=== Task brief ===
Two lines mark the range in the entries below: the one holding "Designer: Every structure" and the one holding "Designer: It is". Set down those two and all lines between them, exactly.

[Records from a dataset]
● ● ● ● ●

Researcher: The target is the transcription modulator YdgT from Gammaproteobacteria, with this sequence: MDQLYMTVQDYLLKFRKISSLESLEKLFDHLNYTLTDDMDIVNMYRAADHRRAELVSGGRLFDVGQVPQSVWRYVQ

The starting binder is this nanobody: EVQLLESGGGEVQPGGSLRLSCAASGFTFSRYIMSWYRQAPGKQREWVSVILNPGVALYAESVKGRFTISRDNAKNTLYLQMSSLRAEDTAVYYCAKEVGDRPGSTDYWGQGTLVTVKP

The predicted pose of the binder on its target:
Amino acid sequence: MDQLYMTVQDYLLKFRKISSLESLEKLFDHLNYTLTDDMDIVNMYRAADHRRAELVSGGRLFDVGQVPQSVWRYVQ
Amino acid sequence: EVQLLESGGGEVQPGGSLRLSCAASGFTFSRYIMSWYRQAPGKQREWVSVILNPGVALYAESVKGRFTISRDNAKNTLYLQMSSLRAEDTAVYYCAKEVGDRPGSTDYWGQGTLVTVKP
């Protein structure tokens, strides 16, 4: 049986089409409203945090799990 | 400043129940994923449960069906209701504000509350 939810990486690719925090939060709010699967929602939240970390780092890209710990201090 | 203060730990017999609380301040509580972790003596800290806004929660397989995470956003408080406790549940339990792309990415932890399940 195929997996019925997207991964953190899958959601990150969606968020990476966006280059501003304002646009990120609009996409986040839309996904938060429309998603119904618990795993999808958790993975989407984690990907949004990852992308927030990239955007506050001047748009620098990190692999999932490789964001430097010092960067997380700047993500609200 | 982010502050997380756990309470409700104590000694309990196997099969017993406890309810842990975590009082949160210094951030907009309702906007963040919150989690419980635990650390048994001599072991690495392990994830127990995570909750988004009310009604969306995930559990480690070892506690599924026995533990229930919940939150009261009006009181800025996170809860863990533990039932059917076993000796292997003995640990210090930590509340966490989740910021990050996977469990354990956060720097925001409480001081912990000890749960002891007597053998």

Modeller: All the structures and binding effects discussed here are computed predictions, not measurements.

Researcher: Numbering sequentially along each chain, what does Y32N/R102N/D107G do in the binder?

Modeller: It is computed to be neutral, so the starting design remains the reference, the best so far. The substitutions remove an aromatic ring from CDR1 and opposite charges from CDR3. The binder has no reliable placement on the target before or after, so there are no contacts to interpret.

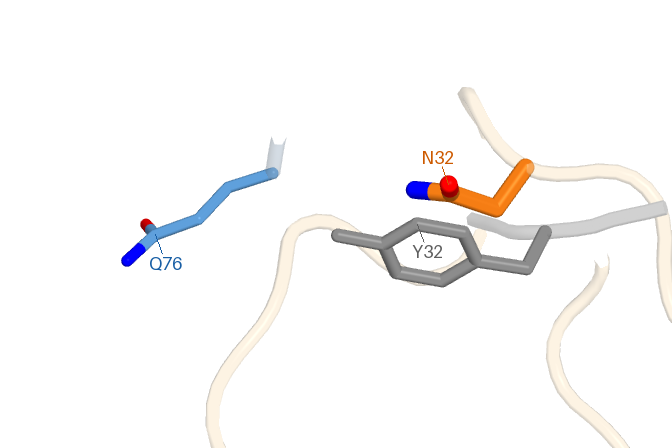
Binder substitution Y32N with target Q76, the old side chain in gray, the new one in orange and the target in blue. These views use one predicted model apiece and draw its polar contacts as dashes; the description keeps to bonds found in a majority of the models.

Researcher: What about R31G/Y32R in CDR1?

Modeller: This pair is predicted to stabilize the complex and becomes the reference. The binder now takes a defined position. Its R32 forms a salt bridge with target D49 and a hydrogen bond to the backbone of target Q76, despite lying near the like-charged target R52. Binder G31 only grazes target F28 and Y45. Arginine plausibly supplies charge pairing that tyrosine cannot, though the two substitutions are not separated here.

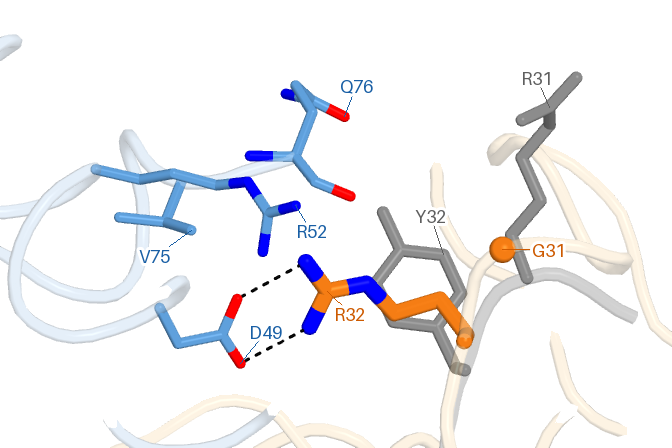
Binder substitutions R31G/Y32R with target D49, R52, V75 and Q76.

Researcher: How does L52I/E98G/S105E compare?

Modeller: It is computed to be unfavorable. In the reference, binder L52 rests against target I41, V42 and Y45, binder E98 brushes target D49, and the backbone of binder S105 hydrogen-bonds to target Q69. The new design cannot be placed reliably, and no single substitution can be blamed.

● ● ● ● ●

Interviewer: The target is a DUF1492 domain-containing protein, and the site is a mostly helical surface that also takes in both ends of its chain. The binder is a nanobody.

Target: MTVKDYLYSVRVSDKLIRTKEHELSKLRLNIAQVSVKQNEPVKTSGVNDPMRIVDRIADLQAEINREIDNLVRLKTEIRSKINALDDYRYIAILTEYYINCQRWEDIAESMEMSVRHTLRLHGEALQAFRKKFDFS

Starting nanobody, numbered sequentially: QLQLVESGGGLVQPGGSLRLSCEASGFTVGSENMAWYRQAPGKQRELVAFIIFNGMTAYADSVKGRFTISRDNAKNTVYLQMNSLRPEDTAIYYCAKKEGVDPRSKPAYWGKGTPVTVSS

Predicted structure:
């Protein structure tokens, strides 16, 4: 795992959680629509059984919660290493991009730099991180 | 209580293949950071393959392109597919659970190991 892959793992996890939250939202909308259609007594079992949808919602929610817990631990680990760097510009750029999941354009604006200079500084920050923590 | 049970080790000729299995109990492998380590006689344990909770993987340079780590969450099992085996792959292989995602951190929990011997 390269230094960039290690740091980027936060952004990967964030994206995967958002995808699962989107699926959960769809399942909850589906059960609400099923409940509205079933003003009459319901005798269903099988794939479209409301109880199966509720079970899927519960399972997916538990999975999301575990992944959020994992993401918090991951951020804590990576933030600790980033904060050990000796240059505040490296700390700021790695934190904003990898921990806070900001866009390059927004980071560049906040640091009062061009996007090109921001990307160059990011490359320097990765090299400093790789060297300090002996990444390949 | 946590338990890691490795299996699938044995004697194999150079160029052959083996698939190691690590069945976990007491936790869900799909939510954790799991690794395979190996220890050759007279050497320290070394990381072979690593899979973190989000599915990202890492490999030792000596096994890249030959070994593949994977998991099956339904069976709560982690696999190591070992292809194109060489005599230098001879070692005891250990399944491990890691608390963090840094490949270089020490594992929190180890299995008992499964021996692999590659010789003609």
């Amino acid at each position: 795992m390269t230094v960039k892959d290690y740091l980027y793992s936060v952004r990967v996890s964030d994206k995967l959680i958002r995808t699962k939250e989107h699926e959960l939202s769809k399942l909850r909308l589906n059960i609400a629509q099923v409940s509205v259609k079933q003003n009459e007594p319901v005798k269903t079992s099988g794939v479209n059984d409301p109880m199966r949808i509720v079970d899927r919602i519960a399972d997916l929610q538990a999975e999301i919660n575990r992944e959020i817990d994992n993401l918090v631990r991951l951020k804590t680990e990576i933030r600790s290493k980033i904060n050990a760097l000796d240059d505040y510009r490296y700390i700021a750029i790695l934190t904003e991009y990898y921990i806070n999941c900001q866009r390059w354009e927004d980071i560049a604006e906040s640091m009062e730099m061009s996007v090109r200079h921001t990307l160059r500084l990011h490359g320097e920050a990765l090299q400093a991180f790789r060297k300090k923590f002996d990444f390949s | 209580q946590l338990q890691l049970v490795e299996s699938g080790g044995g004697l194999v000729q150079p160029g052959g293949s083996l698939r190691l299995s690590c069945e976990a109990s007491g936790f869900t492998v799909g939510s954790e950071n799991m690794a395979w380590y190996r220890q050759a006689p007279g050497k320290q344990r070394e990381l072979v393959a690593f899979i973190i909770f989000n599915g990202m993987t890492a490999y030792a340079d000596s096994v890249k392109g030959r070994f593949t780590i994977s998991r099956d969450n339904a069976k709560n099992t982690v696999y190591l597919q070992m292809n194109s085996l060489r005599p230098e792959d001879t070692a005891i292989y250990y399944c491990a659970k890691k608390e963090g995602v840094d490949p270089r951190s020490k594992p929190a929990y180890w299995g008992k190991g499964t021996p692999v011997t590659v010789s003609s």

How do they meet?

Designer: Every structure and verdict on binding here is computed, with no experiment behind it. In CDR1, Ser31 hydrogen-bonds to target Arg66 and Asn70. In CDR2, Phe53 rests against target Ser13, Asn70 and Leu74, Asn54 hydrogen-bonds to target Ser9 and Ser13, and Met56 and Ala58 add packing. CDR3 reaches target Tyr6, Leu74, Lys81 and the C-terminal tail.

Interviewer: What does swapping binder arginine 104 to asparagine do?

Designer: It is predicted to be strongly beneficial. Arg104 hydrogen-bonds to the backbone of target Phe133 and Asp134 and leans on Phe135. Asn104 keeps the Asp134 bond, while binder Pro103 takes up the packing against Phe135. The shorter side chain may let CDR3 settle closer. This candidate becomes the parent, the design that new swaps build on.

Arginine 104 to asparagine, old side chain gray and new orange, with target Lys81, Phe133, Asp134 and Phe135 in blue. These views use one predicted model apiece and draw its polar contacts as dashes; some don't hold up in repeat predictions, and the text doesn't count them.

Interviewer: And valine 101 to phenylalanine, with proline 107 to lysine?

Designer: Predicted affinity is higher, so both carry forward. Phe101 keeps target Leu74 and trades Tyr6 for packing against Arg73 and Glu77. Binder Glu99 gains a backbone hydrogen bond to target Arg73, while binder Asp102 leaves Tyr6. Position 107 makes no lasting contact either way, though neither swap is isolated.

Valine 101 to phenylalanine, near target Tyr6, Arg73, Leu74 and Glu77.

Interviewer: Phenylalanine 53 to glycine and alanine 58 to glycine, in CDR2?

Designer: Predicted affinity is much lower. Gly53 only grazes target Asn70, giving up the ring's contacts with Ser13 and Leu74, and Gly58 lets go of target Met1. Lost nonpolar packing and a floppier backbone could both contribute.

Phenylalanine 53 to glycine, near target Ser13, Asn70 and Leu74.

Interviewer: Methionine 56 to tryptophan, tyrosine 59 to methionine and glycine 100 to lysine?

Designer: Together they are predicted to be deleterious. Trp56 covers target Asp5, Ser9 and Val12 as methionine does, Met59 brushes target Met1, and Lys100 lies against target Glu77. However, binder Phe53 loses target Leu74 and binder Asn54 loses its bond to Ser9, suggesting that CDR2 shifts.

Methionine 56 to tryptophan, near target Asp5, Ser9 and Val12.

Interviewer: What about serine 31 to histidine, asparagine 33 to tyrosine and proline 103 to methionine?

● ● ● ● ●

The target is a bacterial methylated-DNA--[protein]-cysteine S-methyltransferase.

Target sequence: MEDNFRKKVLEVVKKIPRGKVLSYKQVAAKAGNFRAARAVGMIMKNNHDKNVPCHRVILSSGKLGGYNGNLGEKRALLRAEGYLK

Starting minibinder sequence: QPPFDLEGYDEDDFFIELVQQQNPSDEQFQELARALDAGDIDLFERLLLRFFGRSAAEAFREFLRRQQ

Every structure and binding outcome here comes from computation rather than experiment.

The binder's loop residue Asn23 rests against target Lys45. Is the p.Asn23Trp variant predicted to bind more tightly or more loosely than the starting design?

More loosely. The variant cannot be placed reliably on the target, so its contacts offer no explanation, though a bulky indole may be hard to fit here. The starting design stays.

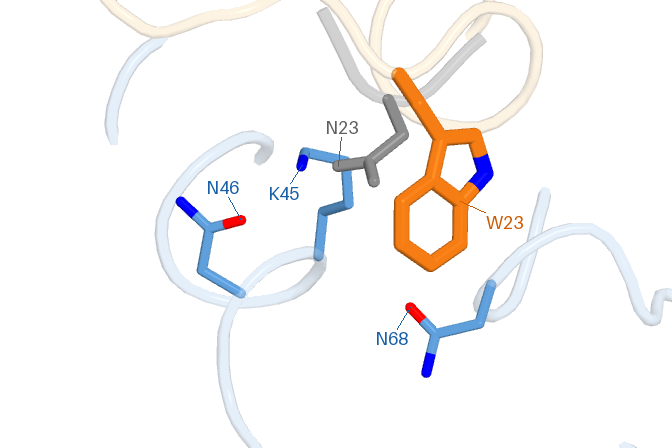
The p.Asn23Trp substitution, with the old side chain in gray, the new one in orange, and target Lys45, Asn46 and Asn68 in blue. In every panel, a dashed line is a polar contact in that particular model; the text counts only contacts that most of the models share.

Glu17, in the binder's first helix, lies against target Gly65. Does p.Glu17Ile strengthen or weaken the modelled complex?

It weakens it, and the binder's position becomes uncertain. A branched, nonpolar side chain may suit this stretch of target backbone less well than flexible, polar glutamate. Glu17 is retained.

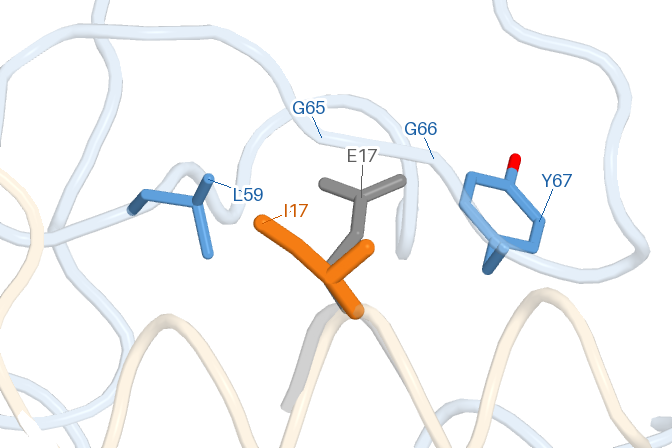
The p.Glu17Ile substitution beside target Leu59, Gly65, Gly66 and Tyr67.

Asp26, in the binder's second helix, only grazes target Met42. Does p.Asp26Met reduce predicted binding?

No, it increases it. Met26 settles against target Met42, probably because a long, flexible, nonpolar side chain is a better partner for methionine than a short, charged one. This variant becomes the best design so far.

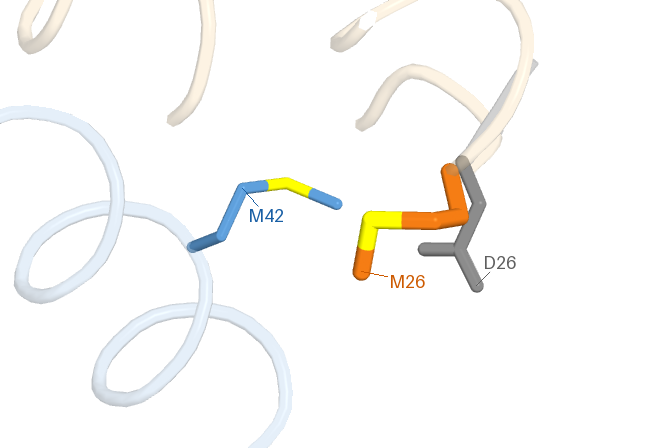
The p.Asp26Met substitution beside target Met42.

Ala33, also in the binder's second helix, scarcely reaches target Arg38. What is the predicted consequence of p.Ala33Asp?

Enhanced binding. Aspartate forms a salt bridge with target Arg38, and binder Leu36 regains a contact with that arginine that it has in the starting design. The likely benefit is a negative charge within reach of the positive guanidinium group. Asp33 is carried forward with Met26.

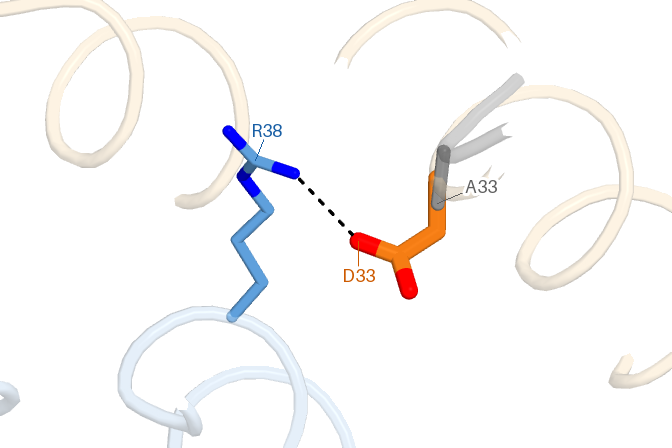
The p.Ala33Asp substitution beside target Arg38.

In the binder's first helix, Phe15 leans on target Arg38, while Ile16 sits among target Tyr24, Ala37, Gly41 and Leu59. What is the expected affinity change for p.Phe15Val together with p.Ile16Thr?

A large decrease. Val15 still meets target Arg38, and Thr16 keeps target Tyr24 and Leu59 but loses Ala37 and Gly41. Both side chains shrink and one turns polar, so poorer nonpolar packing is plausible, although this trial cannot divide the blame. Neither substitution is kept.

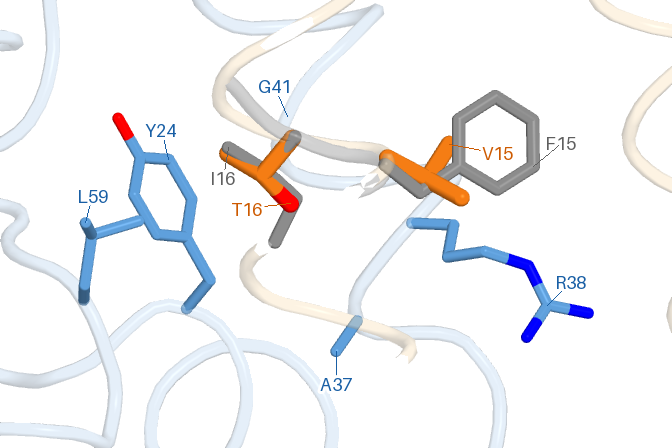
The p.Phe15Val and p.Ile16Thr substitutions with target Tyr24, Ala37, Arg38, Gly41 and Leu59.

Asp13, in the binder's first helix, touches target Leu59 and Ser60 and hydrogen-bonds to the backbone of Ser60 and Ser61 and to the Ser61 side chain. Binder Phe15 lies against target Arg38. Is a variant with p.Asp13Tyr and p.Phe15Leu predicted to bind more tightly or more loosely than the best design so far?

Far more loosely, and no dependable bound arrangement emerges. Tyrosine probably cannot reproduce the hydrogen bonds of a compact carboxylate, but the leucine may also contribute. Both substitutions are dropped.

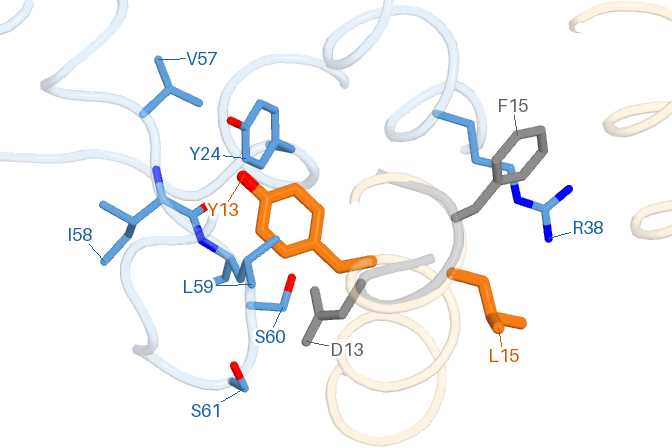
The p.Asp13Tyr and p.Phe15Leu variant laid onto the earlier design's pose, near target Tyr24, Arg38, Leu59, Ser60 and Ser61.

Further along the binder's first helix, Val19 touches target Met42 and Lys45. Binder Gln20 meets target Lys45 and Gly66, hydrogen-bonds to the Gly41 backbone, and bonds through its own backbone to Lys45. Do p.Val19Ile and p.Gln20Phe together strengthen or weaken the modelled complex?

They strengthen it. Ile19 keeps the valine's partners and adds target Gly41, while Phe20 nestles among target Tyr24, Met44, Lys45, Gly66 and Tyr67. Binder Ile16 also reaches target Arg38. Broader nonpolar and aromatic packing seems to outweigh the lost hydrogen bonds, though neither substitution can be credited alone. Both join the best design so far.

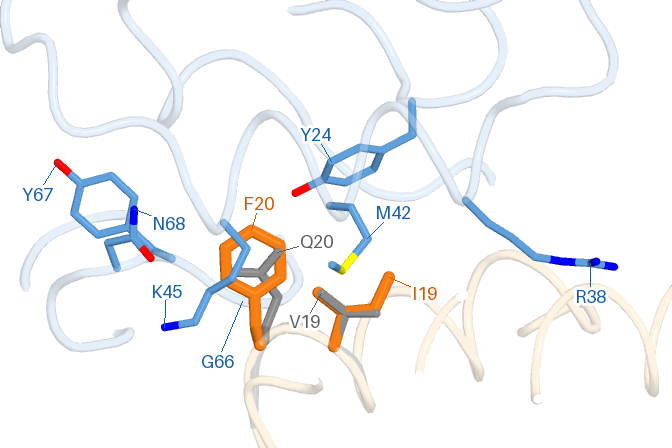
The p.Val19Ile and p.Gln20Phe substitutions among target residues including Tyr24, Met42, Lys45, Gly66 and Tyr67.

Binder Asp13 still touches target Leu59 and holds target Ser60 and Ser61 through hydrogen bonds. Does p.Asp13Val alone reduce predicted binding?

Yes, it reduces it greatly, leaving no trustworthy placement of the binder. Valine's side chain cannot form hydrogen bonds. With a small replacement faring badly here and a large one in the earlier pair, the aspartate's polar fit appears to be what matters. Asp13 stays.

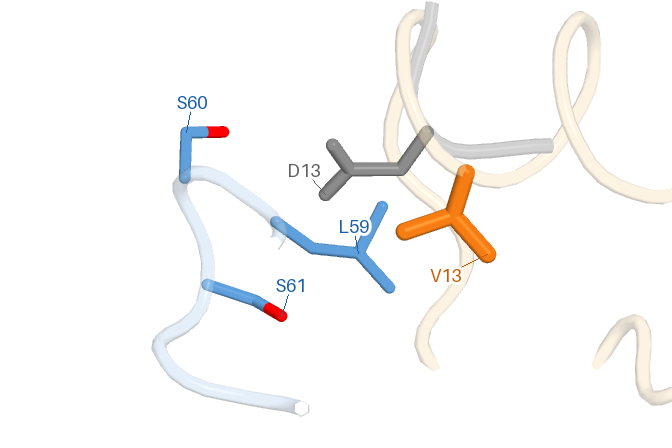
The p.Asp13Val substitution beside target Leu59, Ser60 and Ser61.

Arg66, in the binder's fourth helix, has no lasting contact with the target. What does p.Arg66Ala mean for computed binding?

● ● ● ● ●

=== Exercise solution ===
Designer: Every structure and verdict on binding here is computed, with no experiment behind it. In CDR1, Ser31 hydrogen-bonds to target Arg66 and Asn70. In CDR2, Phe53 rests against target Ser13, Asn70 and Leu74, Asn54 hydrogen-bonds to target Ser9 and Ser13, and Met56 and Ala58 add packing. CDR3 reaches target Tyr6, Leu74, Lys81 and the C-terminal tail.

Interviewer: What does swapping binder arginine 104 to asparagine do?

Designer: It is predicted to be strongly beneficial. Arg104 hydrogen-bonds to the backbone of target Phe133 and Asp134 and leans on Phe135. Asn104 keeps the Asp134 bond, while binder Pro103 takes up the packing against Phe135. The shorter side chain may let CDR3 settle closer. This candidate becomes the parent, the design that new swaps build on.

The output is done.